Une « prime à l’embauche » pour les entreprises de moins de dix salariés, telle est la principale mesure de politique de l’emploi annoncée par le président de la République le 4 décembre 2008, à Douai, dans le cadre de son « plan de relance de l’économie française ».
Toutes les nouvelles embauches que les entreprises de moins de dix salariés réaliseront en 2009 « seront aidées à hauteur de l’intégralité des charges patronales au niveau du smic », a précisé Nicolas Sarkozy. L’aide sera donc réservée aux nouvelles embauches réalisées courant 2009 dans les TPE. L’aide sera dégressive avec le niveau de salaire. Elle sera totale au niveau du smic : elle atteindrait 180 euros par mois, selon le plan. Elle sera ensuite dégressive pour s’annuler à 1,6 smic.

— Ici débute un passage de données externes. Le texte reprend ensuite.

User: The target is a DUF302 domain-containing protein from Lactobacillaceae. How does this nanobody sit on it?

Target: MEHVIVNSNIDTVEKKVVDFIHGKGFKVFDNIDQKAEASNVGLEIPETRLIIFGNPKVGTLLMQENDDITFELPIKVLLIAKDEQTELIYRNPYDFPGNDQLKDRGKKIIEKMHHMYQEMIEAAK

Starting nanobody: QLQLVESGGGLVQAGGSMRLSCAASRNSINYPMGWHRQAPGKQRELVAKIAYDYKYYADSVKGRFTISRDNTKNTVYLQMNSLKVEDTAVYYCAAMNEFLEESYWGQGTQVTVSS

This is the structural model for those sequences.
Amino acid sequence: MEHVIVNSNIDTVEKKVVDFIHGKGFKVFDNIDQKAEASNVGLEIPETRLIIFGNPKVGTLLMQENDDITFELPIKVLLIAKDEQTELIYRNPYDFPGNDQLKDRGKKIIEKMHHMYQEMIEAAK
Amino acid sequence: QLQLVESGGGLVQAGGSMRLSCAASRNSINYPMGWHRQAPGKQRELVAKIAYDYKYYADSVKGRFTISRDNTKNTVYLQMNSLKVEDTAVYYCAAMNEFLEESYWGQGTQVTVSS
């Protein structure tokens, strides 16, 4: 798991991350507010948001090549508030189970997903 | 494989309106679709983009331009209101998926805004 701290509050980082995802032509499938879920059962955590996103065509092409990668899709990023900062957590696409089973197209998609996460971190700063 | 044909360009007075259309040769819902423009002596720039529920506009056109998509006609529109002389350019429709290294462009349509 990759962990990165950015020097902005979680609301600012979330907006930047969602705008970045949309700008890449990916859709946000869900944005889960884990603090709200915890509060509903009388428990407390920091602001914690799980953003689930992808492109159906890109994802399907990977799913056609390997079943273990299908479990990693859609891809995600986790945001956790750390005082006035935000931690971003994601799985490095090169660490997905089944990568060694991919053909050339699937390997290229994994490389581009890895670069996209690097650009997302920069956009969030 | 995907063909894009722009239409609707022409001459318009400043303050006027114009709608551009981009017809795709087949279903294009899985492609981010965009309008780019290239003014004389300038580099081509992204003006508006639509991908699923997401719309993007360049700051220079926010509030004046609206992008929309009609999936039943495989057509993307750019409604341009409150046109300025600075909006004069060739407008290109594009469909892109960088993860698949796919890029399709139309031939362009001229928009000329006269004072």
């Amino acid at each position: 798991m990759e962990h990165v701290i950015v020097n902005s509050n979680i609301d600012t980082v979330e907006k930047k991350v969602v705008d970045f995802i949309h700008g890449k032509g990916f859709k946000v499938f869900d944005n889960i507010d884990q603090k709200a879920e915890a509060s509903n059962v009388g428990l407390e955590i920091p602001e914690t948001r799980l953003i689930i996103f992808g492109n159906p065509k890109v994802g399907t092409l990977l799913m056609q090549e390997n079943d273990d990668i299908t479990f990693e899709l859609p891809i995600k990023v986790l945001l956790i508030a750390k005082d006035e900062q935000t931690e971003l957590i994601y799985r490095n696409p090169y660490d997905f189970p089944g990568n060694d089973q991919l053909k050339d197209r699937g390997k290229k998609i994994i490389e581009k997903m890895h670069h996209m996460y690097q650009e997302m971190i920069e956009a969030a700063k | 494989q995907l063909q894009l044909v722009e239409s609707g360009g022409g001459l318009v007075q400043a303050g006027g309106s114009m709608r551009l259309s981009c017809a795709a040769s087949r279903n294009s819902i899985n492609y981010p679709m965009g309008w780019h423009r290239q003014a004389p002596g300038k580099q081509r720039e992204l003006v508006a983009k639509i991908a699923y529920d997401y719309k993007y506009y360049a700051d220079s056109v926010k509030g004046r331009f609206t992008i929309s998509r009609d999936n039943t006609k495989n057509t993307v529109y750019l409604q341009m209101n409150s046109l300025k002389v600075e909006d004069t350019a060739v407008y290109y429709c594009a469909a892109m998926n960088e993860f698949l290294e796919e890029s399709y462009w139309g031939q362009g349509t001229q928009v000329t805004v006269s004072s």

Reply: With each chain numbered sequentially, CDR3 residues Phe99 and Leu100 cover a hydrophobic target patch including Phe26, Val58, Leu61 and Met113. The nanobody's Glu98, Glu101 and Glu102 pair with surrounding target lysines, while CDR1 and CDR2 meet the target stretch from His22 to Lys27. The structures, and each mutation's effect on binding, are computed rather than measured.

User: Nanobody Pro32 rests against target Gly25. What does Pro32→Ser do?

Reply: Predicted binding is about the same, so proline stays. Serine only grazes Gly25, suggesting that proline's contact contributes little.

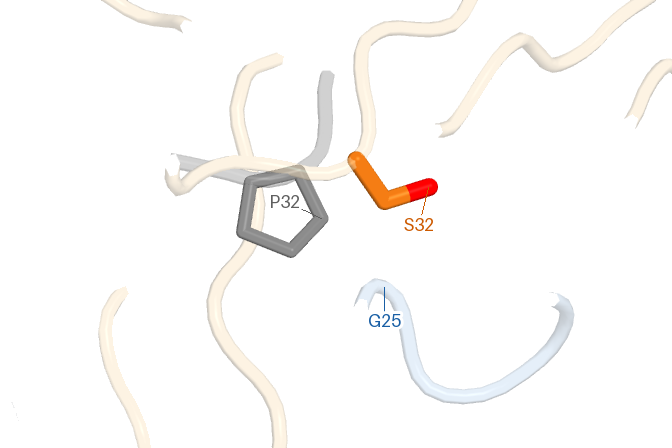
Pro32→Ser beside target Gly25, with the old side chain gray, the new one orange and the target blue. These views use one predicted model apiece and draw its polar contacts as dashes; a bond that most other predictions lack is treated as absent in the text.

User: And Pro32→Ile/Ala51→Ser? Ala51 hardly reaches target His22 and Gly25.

La prime à l’embauche ne remet pas en cause les dispositifs d’exonération de charges sociales existants mais les complète. Ainsi, dans le cadre de l’allégement Fillon pris comme exemple par le président de la République, les salaires inférieurs à 1,6 smic continueront à ouvrir droit à l’allégement général de cotisations patronales de sécurité sociale (assurance maladie, maternité, invalidité, vieillesse, décès, allocations familiales et accidents du travail) à hauteur de 28,1 % du salaire brut au niveau du smic pour s’éteindre à 1,6 smic (pourcentage applicable dans les entreprises de un à 19 salariés). La nouvelle prime à l’embauche couvrira le reliquat de cotisations patronales à hauteur, dans cette hypothèse, de 14 points et portera de facto sur les cotisations de retraite complémentaire, les cotisations d’assurance chômage, etc.
De nature « temporaire » pour permettre aux entreprises de « passer le cap » de la crise et de continuer à embaucher, elle sera versée trimestriellement par le Pôle emploi, qui naîtra le 1er janvier 2009 de la fusion des ANPE et des Assedic. Les premiers versements devraient donc intervenir courant avril 2009. Le coût de cette mesure, qui est estimé à 700 millions d’e, sera financé par l’État.
La « prime à l’embauche » trouvera sa traduction législative dans un projet de loi de finances rectificatif qui sera présenté au premier Conseil des ministres de l’année 2009. Ce texte prévoira également une dotation supplémentaire de 500 millions d’e pour financer les « politiques actives de l’emploi » que sont l’accompagnement des salariés licenciés économiques, les actions de formation des demandeurs d’emploi, le développement des contrats de professionnalisation et l’indemnisation du chômage partiel.